危機管理対策は万全か

  • 記事:平田 邦彦

余りにも意識が低すぎるのでは?

 年が明けて、いよいよラグビーワールドカップが迫って来た。そして翌年には東京オリンピック・パラリンピックと世界的なビッグイベントが続く。

 国は2020年に観光客4000万人を迎え入れるとし、すでに3000万人の実績を得ているから、それは実現されるだろうが、肝心の迎え入れる体制を見ると、まだまだやるべきことは多いと感じる。

 航空機や観光船については、厳しく手荷物検査等が実施され、事前の対策が取られているかに見えるが、競技場での安全対策はどのように考えられているのだろうか。4万も5万もの人が押し寄せる競技場での手荷物検査、身体検査はスムーズに行えるのか。それに、新幹線のような大量輸送を可能にする素晴らしいインフラを備えてはいるものの、ここでは全くのノーチェックである。

 性善説を前提に成立してきた我が国の安全対策は、4000万人もの外国人を迎えようとする中で、新たな対策が求められる時代に入ったと理解すべきではないだろうか。

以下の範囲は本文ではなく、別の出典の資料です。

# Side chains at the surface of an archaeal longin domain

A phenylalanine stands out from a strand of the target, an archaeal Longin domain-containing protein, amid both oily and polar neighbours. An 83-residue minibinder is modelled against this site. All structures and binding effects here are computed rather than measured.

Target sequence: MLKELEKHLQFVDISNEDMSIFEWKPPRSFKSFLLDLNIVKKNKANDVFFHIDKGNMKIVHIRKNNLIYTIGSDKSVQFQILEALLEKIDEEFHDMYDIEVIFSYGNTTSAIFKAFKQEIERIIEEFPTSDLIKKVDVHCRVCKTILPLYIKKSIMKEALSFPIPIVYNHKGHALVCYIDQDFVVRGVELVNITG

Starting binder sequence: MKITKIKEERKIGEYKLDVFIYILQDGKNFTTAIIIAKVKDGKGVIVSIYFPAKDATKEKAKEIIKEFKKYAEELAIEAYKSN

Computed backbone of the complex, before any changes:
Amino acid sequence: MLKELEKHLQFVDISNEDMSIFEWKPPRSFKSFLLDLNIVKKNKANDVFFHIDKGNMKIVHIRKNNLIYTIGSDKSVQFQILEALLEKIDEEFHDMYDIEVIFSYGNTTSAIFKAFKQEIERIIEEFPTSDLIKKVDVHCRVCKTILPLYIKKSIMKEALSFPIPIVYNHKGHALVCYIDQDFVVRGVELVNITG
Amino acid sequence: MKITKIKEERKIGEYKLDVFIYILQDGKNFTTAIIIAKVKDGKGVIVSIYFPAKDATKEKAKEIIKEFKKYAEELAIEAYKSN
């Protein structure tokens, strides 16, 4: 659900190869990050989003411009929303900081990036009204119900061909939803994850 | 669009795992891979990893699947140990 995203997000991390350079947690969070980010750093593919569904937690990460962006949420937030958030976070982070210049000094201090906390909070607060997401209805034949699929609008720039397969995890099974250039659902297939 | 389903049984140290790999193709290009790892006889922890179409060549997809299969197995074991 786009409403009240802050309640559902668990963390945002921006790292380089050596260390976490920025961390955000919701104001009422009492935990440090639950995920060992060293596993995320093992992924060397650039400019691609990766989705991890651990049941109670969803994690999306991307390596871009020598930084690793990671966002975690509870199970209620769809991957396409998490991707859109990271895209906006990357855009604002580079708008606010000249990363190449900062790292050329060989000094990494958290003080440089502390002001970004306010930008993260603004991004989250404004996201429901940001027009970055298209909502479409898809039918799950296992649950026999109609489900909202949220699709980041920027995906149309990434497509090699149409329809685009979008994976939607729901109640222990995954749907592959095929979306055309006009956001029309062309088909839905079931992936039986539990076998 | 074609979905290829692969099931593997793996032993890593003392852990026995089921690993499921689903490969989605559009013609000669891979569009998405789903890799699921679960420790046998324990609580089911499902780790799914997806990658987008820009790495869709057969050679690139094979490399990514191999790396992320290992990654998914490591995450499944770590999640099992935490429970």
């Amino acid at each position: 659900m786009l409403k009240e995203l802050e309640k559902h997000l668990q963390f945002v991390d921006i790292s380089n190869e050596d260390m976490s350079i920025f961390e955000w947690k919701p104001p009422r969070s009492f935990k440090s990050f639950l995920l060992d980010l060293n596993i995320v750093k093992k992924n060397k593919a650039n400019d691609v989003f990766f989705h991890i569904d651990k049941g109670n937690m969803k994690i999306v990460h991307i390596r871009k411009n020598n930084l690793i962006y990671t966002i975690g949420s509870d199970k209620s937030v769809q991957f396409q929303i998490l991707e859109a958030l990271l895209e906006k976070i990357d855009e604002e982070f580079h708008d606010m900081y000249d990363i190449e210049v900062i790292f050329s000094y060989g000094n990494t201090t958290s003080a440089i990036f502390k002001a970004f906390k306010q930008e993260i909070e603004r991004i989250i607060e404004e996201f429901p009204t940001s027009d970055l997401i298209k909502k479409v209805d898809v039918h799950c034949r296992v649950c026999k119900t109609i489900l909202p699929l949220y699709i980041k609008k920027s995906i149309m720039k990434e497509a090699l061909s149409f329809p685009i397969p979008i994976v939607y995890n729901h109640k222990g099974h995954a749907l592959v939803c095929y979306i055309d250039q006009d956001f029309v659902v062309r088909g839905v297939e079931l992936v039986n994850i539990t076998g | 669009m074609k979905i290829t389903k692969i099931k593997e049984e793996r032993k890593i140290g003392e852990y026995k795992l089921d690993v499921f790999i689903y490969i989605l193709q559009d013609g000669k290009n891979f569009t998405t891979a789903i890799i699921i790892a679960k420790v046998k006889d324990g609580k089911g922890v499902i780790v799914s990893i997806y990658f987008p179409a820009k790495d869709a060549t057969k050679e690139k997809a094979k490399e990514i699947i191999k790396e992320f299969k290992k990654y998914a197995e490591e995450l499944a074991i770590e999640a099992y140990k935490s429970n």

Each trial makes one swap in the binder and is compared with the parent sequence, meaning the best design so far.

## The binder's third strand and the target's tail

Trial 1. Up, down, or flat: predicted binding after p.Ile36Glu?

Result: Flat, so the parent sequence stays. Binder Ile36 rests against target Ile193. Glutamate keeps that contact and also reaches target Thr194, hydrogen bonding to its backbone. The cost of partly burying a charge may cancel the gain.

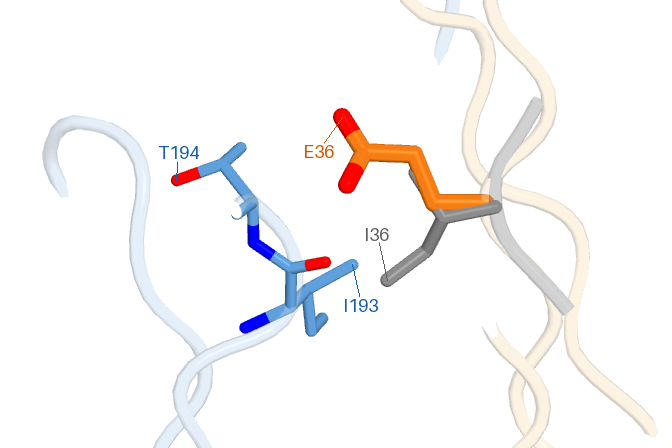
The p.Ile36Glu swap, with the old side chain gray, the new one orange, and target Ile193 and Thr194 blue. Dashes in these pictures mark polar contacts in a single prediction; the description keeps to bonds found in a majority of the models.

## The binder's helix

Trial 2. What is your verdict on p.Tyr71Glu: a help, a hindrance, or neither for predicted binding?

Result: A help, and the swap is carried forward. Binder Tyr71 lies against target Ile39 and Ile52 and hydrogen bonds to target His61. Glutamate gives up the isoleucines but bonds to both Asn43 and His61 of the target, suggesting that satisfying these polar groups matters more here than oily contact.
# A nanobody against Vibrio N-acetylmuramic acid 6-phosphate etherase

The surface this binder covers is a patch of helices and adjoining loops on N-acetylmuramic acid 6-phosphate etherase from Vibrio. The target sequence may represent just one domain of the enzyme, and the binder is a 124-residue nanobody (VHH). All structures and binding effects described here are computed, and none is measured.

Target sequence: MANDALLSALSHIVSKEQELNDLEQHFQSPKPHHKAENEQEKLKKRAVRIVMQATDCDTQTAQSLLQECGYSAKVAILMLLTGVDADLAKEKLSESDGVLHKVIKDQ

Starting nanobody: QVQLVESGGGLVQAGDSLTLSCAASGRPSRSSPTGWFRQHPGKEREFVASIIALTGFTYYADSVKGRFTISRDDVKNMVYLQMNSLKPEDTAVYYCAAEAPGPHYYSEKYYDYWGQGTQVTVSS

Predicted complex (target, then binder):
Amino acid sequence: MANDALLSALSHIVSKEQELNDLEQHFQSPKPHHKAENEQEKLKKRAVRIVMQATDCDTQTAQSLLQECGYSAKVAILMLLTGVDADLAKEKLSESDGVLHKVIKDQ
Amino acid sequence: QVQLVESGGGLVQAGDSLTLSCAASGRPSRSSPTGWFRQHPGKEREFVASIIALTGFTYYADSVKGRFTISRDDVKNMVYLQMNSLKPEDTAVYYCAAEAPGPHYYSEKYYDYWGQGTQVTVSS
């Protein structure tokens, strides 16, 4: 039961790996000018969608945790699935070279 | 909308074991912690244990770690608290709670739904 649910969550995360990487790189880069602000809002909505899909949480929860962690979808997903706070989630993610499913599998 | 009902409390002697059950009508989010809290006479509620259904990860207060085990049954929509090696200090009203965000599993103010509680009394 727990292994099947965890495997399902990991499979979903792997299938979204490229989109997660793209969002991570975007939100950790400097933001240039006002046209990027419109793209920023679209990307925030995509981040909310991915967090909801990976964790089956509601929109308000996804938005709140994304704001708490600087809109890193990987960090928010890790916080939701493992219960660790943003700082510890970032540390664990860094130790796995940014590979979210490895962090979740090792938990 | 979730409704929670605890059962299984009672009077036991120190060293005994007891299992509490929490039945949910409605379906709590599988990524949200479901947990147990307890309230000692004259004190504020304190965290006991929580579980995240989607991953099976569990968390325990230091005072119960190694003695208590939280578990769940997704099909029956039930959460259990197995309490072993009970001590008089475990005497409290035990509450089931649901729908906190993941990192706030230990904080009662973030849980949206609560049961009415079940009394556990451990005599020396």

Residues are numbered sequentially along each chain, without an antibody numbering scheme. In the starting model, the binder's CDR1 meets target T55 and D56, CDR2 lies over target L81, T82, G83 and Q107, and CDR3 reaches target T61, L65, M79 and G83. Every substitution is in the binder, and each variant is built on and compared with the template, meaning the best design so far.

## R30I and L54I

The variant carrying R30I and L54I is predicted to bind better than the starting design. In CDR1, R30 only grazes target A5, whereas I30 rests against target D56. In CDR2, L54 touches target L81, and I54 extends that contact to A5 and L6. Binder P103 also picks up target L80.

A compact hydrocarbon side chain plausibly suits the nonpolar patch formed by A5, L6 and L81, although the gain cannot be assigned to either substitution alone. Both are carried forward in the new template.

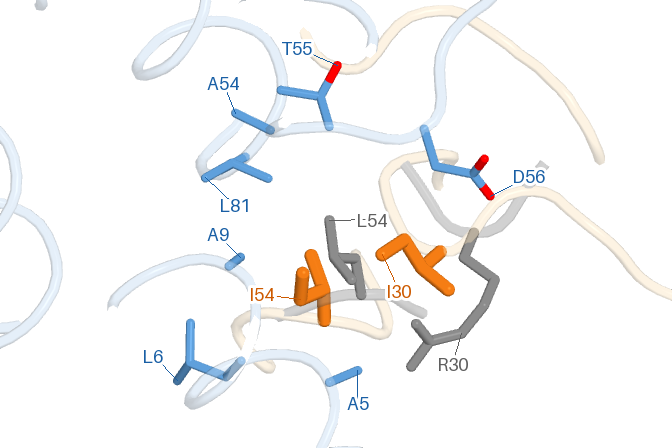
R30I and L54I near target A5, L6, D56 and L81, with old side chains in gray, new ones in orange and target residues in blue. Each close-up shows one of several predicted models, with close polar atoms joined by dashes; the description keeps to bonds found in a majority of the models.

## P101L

 新幹線の改札で空港と同じような検査をすることはとても現実的とは思えないが、不特定多数を対象とするテロ行為は今後さらに増えてくると想定するべきなのだ。例えは不適切かもしれないが、航空機の乗客は多くても600人程度。新幹線となるとその倍以上の人間を運んでいる。万一テロが発生すればその被害は甚大なものとなる。

 あのX線検査をする人間は、育成するにも時間がかかり、急には増員が図れないとも聞く。交通整理をしているガードマンと同じような格好はしているものの、求められている役割を果たす為には、それなりのスキルを必要とする。もっとしっかりとした資格制度を設けて、それなりの手厚い処遇を考えて行くべきだろう。

 先進諸国にあっては、しっかりとした制度が設けられ、検査要員に国家資格を付している国もある。顔、光彩、指紋など認証に関わる技術は日々新たなものが登場して来ているが、それらを組み合わせ、より安全でスピーディなシステムの開発が求められているのではないだろうか。

 新幹線に乗ったり、競技場への入場に多くの時間をかけられないからと言って、無防備であって済む話ではない。

 何らかの方法を講ずることは、不便さが増すことになるにしても、安全対策に万全を期すことがいま求められていると心すべきである。